Source data

※

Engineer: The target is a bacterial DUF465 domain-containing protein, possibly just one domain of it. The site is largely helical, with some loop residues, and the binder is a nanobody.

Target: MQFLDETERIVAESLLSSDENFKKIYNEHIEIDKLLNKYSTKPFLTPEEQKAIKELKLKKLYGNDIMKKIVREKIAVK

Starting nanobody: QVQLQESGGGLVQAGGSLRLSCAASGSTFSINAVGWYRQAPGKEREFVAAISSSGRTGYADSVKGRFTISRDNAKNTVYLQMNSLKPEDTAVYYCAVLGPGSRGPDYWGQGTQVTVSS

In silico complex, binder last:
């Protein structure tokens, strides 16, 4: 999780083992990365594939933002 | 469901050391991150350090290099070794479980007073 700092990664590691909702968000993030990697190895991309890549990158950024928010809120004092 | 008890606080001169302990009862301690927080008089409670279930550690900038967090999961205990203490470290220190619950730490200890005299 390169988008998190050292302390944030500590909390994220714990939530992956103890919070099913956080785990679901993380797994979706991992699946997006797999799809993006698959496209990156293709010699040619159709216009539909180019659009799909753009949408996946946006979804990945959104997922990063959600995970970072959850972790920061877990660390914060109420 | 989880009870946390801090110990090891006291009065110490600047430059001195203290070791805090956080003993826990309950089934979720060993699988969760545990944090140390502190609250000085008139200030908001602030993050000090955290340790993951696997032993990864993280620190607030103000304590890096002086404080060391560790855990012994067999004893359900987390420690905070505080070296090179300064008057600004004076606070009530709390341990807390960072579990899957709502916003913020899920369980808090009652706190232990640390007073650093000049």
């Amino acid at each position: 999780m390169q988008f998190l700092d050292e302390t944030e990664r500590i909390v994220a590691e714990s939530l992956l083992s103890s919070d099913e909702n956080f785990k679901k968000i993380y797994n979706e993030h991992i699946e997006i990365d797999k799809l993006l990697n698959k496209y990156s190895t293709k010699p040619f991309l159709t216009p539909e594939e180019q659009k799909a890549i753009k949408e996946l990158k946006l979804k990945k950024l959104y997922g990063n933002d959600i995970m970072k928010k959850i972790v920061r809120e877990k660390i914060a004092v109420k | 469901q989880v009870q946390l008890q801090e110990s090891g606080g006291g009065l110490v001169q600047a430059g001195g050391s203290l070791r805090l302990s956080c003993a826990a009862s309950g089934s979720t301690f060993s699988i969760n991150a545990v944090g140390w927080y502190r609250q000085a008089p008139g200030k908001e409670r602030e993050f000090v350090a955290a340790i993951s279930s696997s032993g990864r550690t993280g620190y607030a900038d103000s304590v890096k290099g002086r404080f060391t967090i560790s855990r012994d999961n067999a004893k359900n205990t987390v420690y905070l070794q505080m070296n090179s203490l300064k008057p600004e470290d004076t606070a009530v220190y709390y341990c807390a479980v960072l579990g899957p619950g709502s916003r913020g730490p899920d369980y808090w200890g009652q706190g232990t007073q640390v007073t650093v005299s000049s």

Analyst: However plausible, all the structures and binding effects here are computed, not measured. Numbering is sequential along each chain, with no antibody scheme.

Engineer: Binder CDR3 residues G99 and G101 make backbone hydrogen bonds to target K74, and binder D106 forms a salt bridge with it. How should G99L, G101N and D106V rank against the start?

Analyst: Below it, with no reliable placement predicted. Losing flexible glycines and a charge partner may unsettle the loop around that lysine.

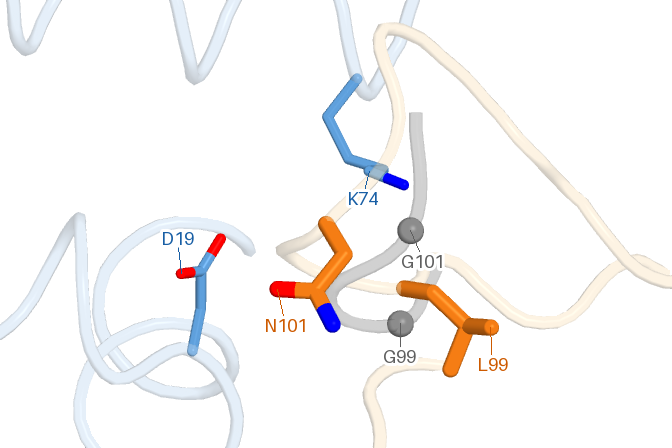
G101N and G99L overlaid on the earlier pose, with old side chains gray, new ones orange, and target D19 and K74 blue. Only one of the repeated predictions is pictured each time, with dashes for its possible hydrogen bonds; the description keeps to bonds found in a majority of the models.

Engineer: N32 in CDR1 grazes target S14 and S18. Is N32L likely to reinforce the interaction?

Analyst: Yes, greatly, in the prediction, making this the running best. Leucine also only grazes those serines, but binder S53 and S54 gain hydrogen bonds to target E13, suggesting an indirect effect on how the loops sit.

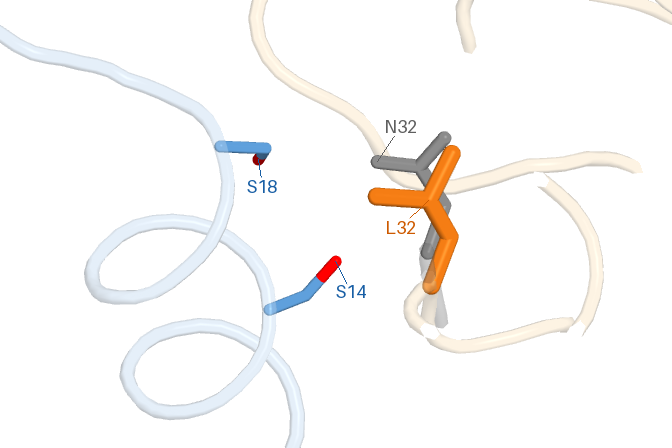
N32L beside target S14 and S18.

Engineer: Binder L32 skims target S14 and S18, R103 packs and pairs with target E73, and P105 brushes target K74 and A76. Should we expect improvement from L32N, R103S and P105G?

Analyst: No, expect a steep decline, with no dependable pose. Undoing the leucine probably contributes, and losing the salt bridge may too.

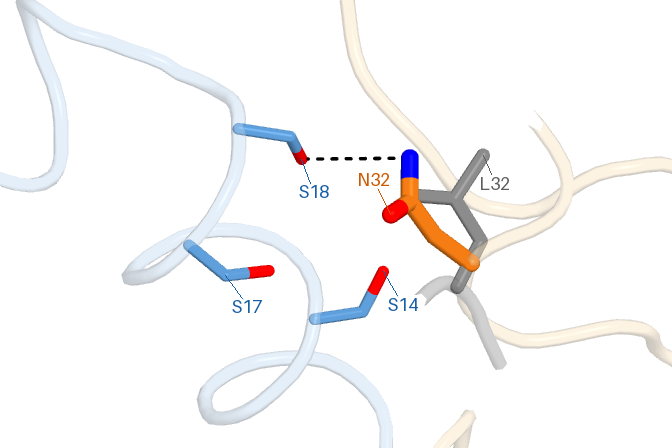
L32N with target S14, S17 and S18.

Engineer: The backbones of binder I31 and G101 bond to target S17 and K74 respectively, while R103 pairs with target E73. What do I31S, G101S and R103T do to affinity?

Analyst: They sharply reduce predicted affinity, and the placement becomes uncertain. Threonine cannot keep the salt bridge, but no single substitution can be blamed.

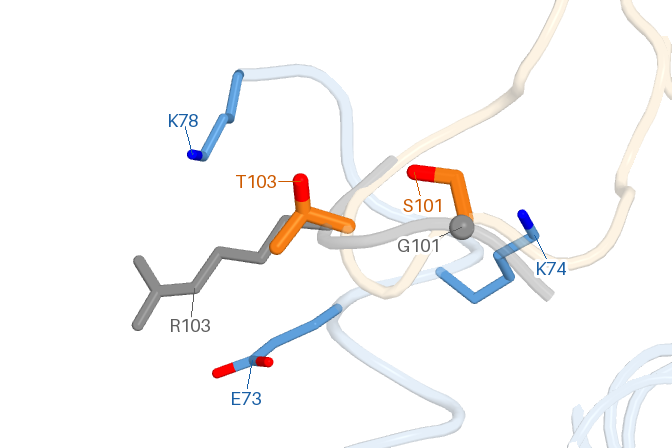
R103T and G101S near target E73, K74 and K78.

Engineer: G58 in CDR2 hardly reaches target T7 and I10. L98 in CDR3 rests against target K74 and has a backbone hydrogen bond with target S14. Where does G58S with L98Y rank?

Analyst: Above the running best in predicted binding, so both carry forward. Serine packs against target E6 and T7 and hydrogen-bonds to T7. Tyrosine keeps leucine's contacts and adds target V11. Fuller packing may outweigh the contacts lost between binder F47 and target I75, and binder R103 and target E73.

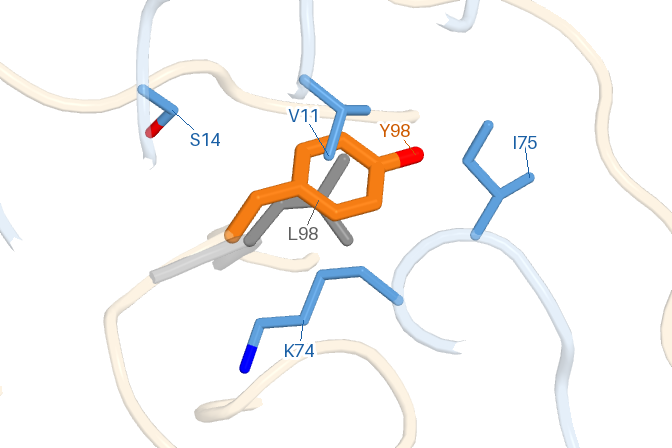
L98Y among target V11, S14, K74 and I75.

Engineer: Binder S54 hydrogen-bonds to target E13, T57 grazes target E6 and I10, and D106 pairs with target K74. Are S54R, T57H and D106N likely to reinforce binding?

※

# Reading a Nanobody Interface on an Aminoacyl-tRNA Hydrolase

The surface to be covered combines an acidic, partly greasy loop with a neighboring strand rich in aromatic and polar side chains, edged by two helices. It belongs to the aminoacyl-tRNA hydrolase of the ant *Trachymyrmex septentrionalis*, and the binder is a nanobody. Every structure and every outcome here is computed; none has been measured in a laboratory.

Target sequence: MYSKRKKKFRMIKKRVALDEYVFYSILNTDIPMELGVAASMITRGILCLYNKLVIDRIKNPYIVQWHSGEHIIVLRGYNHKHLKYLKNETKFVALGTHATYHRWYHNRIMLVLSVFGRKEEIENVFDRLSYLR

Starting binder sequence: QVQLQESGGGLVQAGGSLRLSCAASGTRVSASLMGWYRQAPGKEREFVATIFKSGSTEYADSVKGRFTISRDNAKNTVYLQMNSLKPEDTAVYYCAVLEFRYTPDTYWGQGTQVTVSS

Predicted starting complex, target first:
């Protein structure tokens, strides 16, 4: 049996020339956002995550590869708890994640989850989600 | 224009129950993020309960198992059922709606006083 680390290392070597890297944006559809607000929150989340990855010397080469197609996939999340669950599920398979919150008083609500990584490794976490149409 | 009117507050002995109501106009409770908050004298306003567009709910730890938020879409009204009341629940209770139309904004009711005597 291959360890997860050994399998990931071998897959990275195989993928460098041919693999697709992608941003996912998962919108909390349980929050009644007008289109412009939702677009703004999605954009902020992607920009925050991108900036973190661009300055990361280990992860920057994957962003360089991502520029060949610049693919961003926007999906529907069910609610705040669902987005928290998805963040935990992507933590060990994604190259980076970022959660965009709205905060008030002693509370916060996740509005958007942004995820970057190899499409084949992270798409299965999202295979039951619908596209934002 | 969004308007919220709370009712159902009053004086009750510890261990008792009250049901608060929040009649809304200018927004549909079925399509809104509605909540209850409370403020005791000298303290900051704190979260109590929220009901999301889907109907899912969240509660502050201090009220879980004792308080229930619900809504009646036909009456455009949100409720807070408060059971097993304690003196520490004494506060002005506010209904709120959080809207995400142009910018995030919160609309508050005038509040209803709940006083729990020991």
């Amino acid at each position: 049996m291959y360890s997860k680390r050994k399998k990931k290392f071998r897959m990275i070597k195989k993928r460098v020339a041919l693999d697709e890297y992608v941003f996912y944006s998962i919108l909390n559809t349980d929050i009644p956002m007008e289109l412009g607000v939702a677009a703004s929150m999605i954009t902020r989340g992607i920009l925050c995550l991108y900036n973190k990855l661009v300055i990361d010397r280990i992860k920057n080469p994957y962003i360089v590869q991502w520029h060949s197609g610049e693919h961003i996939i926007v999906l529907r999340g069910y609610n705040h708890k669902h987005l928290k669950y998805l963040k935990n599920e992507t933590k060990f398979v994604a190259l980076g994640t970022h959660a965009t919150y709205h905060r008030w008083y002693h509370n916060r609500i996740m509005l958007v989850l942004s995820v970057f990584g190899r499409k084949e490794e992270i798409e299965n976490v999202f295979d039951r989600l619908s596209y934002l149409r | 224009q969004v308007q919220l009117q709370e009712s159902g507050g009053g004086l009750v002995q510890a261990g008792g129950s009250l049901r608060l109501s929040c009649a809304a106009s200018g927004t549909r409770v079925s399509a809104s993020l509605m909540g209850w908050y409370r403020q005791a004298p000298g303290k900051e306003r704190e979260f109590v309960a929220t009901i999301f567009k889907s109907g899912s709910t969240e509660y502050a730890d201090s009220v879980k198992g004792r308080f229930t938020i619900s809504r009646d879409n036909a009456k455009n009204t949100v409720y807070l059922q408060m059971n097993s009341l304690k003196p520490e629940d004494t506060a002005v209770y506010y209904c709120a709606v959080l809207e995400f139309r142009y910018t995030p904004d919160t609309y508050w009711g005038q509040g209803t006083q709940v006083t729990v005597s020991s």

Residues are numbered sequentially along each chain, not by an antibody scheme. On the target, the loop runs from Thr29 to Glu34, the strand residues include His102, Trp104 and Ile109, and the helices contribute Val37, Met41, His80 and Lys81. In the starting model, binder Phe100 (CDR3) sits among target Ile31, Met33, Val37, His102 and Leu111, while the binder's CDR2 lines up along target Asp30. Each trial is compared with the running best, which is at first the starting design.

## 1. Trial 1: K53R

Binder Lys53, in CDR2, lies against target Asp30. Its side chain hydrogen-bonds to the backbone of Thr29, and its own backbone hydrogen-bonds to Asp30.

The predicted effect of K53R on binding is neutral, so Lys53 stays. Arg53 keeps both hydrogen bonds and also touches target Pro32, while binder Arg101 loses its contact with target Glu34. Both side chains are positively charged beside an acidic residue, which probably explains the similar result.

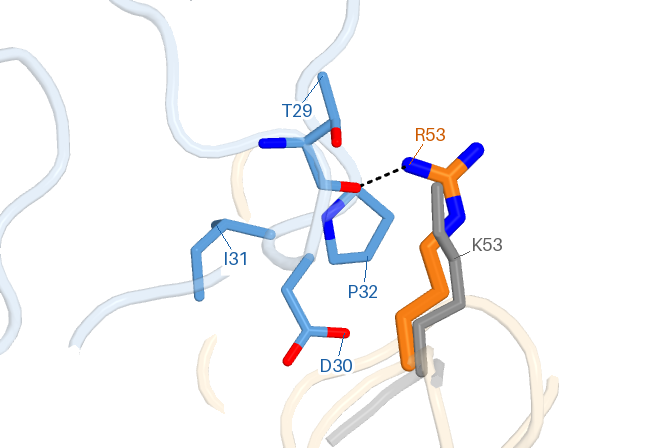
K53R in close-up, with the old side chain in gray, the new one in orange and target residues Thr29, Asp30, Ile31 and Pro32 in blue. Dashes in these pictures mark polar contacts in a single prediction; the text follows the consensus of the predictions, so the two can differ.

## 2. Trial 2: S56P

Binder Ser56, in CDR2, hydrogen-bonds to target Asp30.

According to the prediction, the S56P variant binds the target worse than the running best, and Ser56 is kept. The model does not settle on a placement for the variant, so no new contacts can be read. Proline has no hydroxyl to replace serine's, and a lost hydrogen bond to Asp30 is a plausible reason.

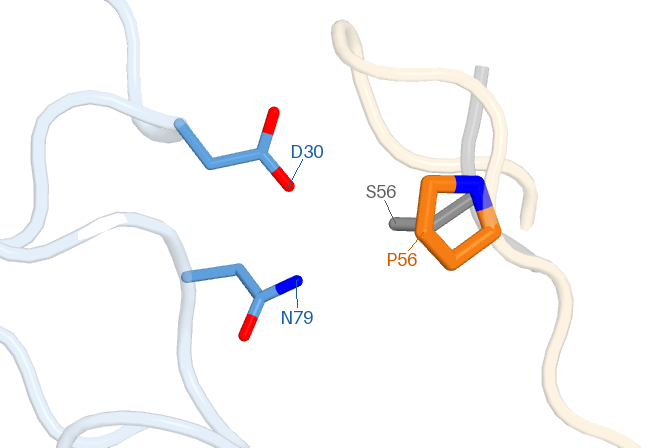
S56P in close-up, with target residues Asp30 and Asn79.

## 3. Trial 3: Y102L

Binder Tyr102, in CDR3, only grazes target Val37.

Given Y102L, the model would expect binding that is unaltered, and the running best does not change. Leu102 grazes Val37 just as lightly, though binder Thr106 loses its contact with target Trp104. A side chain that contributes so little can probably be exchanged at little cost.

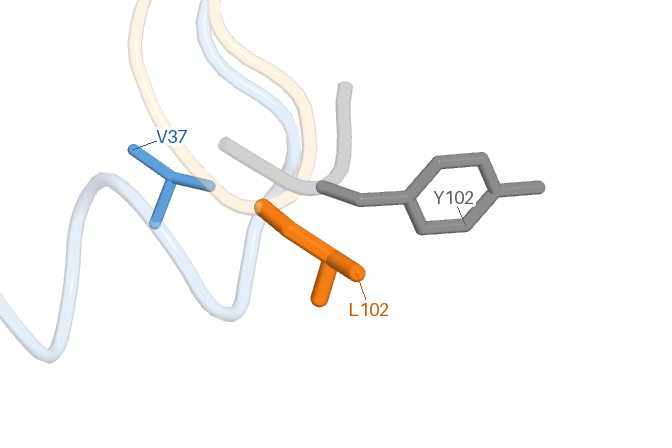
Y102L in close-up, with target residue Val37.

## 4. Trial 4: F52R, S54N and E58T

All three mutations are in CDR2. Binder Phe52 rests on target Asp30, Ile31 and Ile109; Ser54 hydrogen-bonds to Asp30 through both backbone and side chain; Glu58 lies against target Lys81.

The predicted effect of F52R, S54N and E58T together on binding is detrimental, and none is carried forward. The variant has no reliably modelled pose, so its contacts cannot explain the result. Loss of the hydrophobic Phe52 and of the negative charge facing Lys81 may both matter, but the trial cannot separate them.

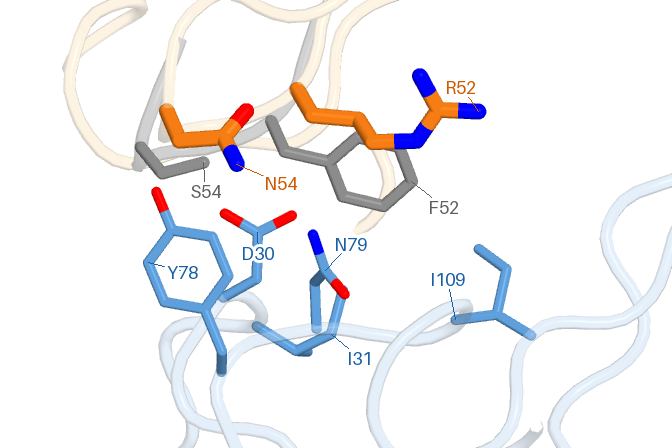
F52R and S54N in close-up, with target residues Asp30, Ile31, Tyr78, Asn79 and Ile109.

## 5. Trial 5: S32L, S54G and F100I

※

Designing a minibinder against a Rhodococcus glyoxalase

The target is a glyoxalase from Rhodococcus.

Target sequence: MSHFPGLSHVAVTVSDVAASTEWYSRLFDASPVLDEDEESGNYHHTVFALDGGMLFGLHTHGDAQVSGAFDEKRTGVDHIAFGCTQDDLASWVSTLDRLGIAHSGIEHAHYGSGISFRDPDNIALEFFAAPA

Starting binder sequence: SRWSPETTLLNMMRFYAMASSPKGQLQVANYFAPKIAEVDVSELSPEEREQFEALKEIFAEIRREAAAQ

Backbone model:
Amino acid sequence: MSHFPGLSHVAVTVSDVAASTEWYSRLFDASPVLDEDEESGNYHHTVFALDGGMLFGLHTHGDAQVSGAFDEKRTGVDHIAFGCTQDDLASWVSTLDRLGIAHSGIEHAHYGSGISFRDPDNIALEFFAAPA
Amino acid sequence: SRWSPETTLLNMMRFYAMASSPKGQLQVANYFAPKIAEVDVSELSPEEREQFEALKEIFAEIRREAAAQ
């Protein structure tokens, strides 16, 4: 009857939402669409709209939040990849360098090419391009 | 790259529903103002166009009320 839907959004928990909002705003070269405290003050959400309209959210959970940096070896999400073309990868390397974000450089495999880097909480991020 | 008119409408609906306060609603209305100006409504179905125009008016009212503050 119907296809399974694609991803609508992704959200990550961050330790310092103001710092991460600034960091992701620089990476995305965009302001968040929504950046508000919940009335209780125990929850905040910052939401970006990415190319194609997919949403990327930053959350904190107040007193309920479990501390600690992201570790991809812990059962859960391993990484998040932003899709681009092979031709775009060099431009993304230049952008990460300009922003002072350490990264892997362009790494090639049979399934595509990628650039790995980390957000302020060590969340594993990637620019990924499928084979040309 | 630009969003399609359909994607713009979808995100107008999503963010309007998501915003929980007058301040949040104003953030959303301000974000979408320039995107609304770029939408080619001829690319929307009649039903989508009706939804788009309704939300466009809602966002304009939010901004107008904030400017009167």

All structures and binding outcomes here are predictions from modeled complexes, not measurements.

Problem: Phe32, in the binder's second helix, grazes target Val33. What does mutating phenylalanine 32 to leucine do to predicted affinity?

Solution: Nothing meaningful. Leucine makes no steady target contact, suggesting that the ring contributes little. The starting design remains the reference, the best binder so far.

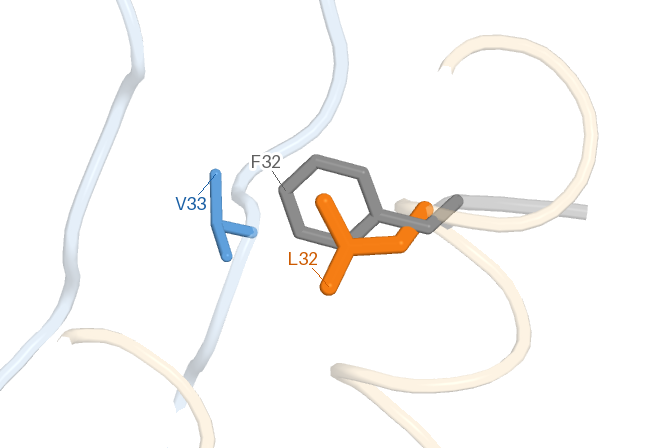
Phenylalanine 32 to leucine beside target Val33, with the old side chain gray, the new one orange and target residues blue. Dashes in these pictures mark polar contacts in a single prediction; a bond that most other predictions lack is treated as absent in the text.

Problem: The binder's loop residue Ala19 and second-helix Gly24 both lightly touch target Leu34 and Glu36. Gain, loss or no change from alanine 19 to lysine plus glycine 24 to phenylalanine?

※

**Required work:**
Starting with the line with "Binder Tyr102, in" above and going on through the line with "Given Y102L, the", transcribe every line exactly, both ends included, and add nothing.

**Output for this task:**
Binder Tyr102, in CDR3, only grazes target Val37.

Given Y102L, the model would expect binding that is unaltered, and the running best does not change. Leu102 grazes Val37 just as lightly, though binder Thr106 loses its contact with target Trp104. A side chain that contributes so little can probably be exchanged at little cost.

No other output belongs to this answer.